# [To do]
Without including any pictures, write out all the entries exactly.

# [Material to process]

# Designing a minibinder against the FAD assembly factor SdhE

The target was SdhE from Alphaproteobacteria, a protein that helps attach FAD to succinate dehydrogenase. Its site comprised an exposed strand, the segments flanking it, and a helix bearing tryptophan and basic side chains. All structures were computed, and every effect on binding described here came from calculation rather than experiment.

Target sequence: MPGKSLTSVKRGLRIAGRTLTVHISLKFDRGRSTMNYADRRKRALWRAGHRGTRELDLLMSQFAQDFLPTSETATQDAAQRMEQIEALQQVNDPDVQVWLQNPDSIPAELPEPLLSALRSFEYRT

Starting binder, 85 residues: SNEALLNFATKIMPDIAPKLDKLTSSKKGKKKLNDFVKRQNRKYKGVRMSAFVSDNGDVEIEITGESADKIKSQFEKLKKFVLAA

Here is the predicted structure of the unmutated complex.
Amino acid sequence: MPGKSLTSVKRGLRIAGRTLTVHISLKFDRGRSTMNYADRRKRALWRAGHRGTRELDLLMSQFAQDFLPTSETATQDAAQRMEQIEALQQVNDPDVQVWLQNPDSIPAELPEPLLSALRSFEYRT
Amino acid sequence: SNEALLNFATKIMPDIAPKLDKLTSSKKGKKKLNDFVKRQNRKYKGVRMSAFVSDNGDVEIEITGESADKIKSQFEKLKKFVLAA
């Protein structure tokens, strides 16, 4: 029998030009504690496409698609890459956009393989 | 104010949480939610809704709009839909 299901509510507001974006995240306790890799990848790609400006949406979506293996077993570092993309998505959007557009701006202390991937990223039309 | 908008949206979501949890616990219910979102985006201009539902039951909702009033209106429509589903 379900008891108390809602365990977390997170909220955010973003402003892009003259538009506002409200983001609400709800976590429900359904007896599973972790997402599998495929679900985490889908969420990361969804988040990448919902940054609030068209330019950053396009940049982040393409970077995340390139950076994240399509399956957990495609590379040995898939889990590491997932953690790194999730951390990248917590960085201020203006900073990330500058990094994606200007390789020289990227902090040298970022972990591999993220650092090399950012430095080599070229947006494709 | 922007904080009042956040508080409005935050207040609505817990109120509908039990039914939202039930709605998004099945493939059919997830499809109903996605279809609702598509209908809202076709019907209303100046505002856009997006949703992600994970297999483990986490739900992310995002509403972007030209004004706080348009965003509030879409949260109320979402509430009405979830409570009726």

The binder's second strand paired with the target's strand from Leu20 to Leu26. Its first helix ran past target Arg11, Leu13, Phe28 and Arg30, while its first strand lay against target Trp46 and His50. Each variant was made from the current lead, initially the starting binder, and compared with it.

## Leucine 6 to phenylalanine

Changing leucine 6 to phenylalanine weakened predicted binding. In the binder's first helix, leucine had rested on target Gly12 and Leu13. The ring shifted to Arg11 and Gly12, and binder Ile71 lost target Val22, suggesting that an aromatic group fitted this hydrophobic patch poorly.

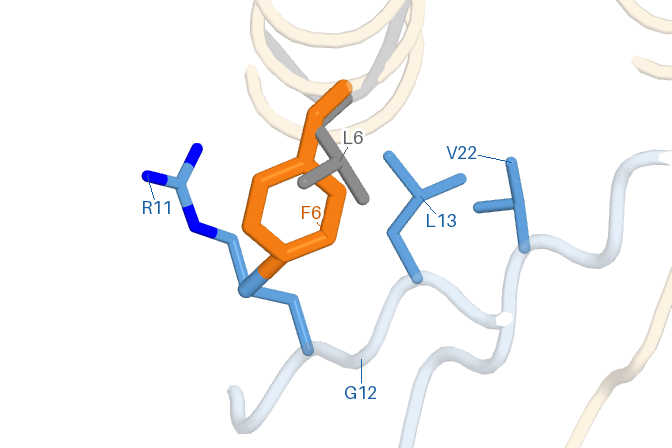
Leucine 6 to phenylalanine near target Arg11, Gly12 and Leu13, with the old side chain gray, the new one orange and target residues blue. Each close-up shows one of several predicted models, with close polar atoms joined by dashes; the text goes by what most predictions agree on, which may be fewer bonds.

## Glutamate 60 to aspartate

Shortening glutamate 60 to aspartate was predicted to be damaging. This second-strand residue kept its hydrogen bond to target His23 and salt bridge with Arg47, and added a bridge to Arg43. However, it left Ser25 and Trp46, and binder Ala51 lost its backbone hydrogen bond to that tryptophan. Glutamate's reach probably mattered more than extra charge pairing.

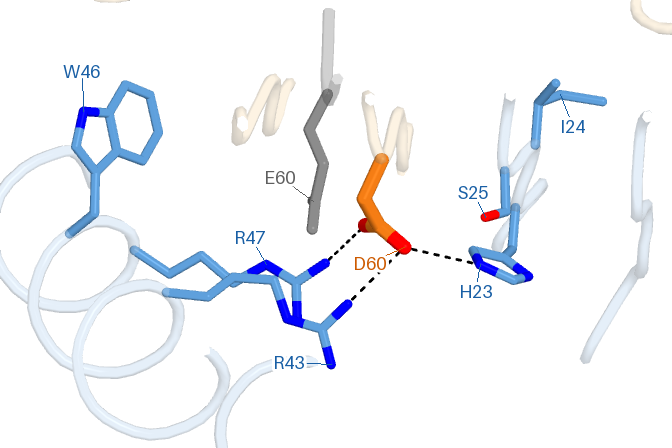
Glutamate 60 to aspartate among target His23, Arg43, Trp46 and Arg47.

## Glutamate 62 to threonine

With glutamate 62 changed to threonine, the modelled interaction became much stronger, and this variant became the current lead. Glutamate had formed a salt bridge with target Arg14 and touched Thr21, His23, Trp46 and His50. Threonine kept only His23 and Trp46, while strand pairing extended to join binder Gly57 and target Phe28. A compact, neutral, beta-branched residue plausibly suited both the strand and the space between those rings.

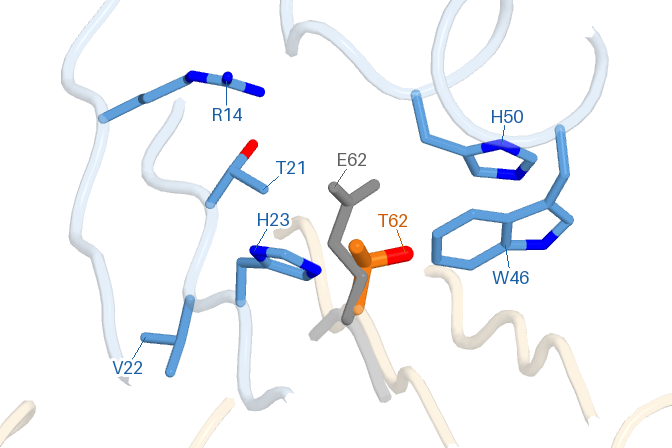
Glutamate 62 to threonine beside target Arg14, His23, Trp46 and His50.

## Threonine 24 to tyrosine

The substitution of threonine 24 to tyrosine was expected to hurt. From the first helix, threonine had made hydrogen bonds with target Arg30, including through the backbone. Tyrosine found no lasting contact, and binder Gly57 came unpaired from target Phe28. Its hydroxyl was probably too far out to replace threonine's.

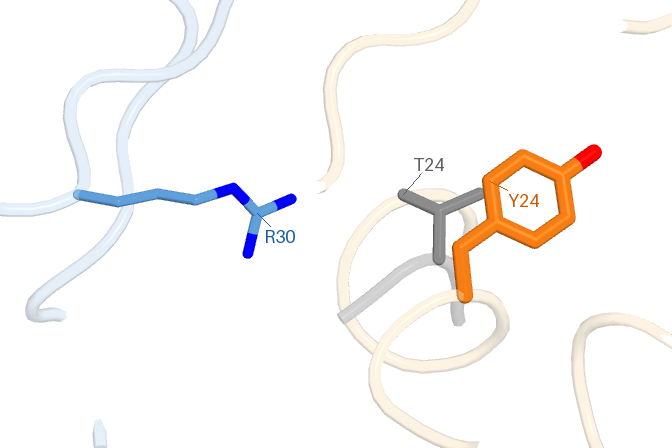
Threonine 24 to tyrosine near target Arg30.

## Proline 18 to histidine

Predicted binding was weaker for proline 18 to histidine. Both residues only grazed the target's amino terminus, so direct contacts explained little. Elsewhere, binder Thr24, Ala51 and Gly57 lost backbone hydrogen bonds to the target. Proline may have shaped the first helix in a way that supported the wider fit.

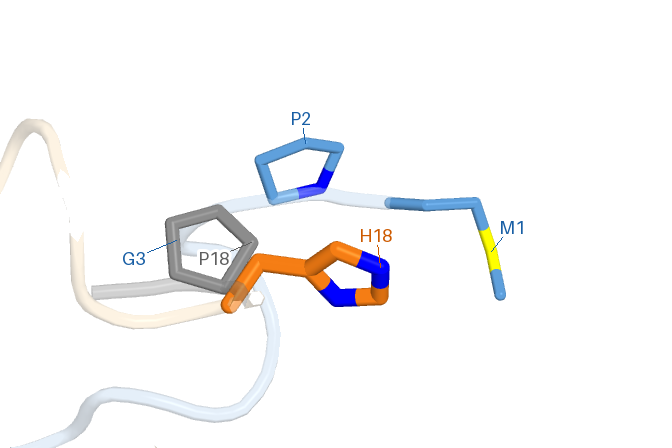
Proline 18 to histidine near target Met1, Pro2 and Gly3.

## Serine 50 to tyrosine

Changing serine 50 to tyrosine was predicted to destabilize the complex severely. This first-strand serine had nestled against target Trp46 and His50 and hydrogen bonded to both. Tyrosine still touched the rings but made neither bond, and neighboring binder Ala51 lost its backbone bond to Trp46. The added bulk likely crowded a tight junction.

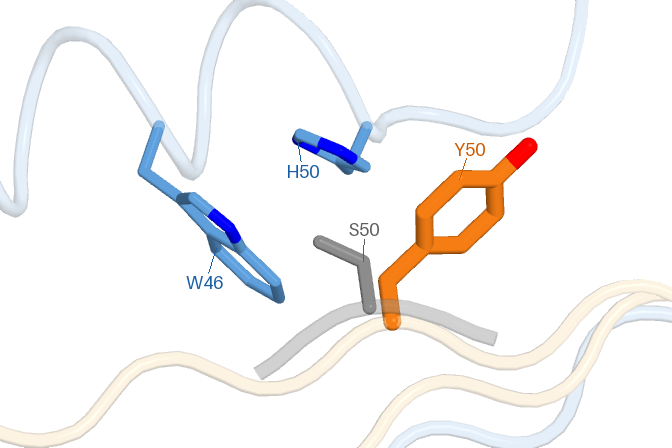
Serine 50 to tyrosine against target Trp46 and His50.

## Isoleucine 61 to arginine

# [Result of the exercise]
# Designing a minibinder against the FAD assembly factor SdhE

The target was SdhE from Alphaproteobacteria, a protein that helps attach FAD to succinate dehydrogenase. Its site comprised an exposed strand, the segments flanking it, and a helix bearing tryptophan and basic side chains. All structures were computed, and every effect on binding described here came from calculation rather than experiment.

Target sequence: MPGKSLTSVKRGLRIAGRTLTVHISLKFDRGRSTMNYADRRKRALWRAGHRGTRELDLLMSQFAQDFLPTSETATQDAAQRMEQIEALQQVNDPDVQVWLQNPDSIPAELPEPLLSALRSFEYRT

Starting binder, 85 residues: SNEALLNFATKIMPDIAPKLDKLTSSKKGKKKLNDFVKRQNRKYKGVRMSAFVSDNGDVEIEITGESADKIKSQFEKLKKFVLAA

Here is the predicted structure of the unmutated complex.
Amino acid sequence: MPGKSLTSVKRGLRIAGRTLTVHISLKFDRGRSTMNYADRRKRALWRAGHRGTRELDLLMSQFAQDFLPTSETATQDAAQRMEQIEALQQVNDPDVQVWLQNPDSIPAELPEPLLSALRSFEYRT
Amino acid sequence: SNEALLNFATKIMPDIAPKLDKLTSSKKGKKKLNDFVKRQNRKYKGVRMSAFVSDNGDVEIEITGESADKIKSQFEKLKKFVLAA
């Protein structure tokens, strides 16, 4: 029998030009504690496409698609890459956009393989 | 104010949480939610809704709009839909 299901509510507001974006995240306790890799990848790609400006949406979506293996077993570092993309998505959007557009701006202390991937990223039309 | 908008949206979501949890616990219910979102985006201009539902039951909702009033209106429509589903 379900008891108390809602365990977390997170909220955010973003402003892009003259538009506002409200983001609400709800976590429900359904007896599973972790997402599998495929679900985490889908969420990361969804988040990448919902940054609030068209330019950053396009940049982040393409970077995340390139950076994240399509399956957990495609590379040995898939889990590491997932953690790194999730951390990248917590960085201020203006900073990330500058990094994606200007390789020289990227902090040298970022972990591999993220650092090399950012430095080599070229947006494709 | 922007904080009042956040508080409005935050207040609505817990109120509908039990039914939202039930709605998004099945493939059919997830499809109903996605279809609702598509209908809202076709019907209303100046505002856009997006949703992600994970297999483990986490739900992310995002509403972007030209004004706080348009965003509030879409949260109320979402509430009405979830409570009726």

The binder's second strand paired with the target's strand from Leu20 to Leu26. Its first helix ran past target Arg11, Leu13, Phe28 and Arg30, while its first strand lay against target Trp46 and His50. Each variant was made from the current lead, initially the starting binder, and compared with it.

## Leucine 6 to phenylalanine

Changing leucine 6 to phenylalanine weakened predicted binding. In the binder's first helix, leucine had rested on target Gly12 and Leu13. The ring shifted to Arg11 and Gly12, and binder Ile71 lost target Val22, suggesting that an aromatic group fitted this hydrophobic patch poorly.

Leucine 6 to phenylalanine near target Arg11, Gly12 and Leu13, with the old side chain gray, the new one orange and target residues blue. Each close-up shows one of several predicted models, with close polar atoms joined by dashes; the text goes by what most predictions agree on, which may be fewer bonds.

## Glutamate 60 to aspartate

Shortening glutamate 60 to aspartate was predicted to be damaging. This second-strand residue kept its hydrogen bond to target His23 and salt bridge with Arg47, and added a bridge to Arg43. However, it left Ser25 and Trp46, and binder Ala51 lost its backbone hydrogen bond to that tryptophan. Glutamate's reach probably mattered more than extra charge pairing.

Glutamate 60 to aspartate among target His23, Arg43, Trp46 and Arg47.

## Glutamate 62 to threonine

With glutamate 62 changed to threonine, the modelled interaction became much stronger, and this variant became the current lead. Glutamate had formed a salt bridge with target Arg14 and touched Thr21, His23, Trp46 and His50. Threonine kept only His23 and Trp46, while strand pairing extended to join binder Gly57 and target Phe28. A compact, neutral, beta-branched residue plausibly suited both the strand and the space between those rings.

Glutamate 62 to threonine beside target Arg14, His23, Trp46 and His50.

## Threonine 24 to tyrosine

The substitution of threonine 24 to tyrosine was expected to hurt. From the first helix, threonine had made hydrogen bonds with target Arg30, including through the backbone. Tyrosine found no lasting contact, and binder Gly57 came unpaired from target Phe28. Its hydroxyl was probably too far out to replace threonine's.

Threonine 24 to tyrosine near target Arg30.

## Proline 18 to histidine

Predicted binding was weaker for proline 18 to histidine. Both residues only grazed the target's amino terminus, so direct contacts explained little. Elsewhere, binder Thr24, Ala51 and Gly57 lost backbone hydrogen bonds to the target. Proline may have shaped the first helix in a way that supported the wider fit.

Proline 18 to histidine near target Met1, Pro2 and Gly3.

## Serine 50 to tyrosine

Changing serine 50 to tyrosine was predicted to destabilize the complex severely. This first-strand serine had nestled against target Trp46 and His50 and hydrogen bonded to both. Tyrosine still touched the rings but made neither bond, and neighboring binder Ala51 lost its backbone bond to Trp46. The added bulk likely crowded a tight junction.

Serine 50 to tyrosine against target Trp46 and His50.

## Isoleucine 61 to arginine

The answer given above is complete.